Information shown Block Start
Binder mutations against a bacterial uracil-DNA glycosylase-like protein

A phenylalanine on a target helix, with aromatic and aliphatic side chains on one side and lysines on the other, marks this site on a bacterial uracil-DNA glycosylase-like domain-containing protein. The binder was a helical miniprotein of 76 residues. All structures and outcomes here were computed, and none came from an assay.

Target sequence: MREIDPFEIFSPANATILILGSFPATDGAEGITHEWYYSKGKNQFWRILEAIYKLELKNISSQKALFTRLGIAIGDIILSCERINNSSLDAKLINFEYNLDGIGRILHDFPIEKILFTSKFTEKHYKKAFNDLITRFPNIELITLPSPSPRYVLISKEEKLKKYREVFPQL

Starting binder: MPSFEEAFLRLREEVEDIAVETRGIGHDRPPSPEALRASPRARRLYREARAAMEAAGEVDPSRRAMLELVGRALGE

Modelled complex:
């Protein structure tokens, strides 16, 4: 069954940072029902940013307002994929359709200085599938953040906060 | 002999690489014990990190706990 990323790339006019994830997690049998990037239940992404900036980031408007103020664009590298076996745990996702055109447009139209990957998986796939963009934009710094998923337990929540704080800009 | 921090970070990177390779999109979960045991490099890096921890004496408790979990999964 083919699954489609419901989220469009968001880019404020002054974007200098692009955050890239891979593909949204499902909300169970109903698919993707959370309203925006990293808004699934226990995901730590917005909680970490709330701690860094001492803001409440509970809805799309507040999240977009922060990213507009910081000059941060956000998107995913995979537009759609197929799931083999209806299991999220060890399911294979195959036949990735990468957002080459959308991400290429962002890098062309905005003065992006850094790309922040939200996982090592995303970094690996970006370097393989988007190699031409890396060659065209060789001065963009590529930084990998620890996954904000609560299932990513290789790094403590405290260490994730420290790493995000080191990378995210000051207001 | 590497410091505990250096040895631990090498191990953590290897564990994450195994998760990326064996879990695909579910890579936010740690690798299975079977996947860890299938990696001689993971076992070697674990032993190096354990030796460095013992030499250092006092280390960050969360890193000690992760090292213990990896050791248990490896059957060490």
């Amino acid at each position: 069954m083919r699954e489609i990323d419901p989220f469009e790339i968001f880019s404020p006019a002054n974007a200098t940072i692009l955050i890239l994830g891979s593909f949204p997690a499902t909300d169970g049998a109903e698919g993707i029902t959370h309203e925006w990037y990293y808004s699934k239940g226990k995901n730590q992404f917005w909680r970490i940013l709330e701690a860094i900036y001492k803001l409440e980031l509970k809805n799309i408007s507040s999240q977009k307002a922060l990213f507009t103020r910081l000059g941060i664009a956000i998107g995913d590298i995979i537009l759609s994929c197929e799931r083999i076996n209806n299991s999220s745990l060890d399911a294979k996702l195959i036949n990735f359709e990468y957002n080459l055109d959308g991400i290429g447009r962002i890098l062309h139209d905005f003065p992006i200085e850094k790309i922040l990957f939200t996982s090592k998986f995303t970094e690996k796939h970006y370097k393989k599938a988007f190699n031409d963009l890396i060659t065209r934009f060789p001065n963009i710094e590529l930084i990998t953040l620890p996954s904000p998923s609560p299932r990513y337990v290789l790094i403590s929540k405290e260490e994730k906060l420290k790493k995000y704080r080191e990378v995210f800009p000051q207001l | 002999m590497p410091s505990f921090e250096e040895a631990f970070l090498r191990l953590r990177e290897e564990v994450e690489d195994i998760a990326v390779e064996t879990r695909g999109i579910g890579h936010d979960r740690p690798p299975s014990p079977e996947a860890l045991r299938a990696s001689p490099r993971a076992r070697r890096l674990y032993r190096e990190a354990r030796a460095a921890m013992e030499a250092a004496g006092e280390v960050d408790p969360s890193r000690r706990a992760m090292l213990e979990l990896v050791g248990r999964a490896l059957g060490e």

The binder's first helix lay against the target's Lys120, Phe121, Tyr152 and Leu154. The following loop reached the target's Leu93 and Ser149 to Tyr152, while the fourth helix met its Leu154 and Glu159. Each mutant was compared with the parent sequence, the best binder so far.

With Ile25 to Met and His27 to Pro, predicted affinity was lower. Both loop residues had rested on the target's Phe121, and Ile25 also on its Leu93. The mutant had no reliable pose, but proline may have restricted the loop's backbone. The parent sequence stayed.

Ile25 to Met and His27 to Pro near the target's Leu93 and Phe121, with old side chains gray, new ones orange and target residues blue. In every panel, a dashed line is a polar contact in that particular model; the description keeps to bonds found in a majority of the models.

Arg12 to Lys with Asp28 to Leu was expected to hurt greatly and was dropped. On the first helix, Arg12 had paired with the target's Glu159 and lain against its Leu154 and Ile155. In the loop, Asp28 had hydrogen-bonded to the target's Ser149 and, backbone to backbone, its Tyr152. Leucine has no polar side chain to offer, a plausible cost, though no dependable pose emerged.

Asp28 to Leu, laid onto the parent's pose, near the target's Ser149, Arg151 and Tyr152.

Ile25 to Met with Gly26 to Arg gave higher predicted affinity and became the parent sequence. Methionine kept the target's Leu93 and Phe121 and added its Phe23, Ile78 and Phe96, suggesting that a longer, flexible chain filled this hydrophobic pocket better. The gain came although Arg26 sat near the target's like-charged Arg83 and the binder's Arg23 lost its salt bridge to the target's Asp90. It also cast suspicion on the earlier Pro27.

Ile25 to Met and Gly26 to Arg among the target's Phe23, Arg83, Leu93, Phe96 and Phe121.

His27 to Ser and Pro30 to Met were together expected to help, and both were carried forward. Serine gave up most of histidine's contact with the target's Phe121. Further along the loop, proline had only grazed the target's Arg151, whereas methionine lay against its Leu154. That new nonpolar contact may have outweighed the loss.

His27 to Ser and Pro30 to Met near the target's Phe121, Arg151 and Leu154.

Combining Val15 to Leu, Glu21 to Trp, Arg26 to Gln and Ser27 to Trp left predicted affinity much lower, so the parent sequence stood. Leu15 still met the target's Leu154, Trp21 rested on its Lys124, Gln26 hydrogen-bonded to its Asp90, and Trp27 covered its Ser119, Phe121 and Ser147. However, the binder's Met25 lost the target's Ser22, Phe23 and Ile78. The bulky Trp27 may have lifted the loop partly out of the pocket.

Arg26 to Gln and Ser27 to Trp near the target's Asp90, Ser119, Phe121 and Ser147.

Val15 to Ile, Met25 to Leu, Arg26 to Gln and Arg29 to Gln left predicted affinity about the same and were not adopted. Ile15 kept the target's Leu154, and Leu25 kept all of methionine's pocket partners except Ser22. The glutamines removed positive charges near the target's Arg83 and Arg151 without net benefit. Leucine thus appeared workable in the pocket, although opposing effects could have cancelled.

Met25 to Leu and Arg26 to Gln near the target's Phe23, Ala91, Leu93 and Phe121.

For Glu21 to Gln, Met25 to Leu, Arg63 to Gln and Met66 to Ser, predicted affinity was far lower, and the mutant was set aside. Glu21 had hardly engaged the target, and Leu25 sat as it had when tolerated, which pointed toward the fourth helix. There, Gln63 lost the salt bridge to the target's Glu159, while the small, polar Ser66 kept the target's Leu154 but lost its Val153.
Information shown Block End
* **Task description**: Please retype exactly, and only, the lines starting at the one that contains "Arg26 to Gln and Ser27 to Trp near" and ending with the last line of the material.

* **Answer to this task**:
Arg26 to Gln and Ser27 to Trp near the target's Asp90, Ser119, Phe121 and Ser147.

Val15 to Ile, Met25 to Leu, Arg26 to Gln and Arg29 to Gln left predicted affinity about the same and were not adopted. Ile15 kept the target's Leu154, and Leu25 kept all of methionine's pocket partners except Ser22. The glutamines removed positive charges near the target's Arg83 and Arg151 without net benefit. Leucine thus appeared workable in the pocket, although opposing effects could have cancelled.

Met25 to Leu and Arg26 to Gln near the target's Phe23, Ala91, Leu93 and Phe121.

For Glu21 to Gln, Met25 to Leu, Arg63 to Gln and Met66 to Ser, predicted affinity was far lower, and the mutant was set aside. Glu21 had hardly engaged the target, and Leu25 sat as it had when tolerated, which pointed toward the fourth helix. There, Gln63 lost the salt bridge to the target's Glu159, while the small, polar Ser66 kept the target's Leu154 but lost its Val153.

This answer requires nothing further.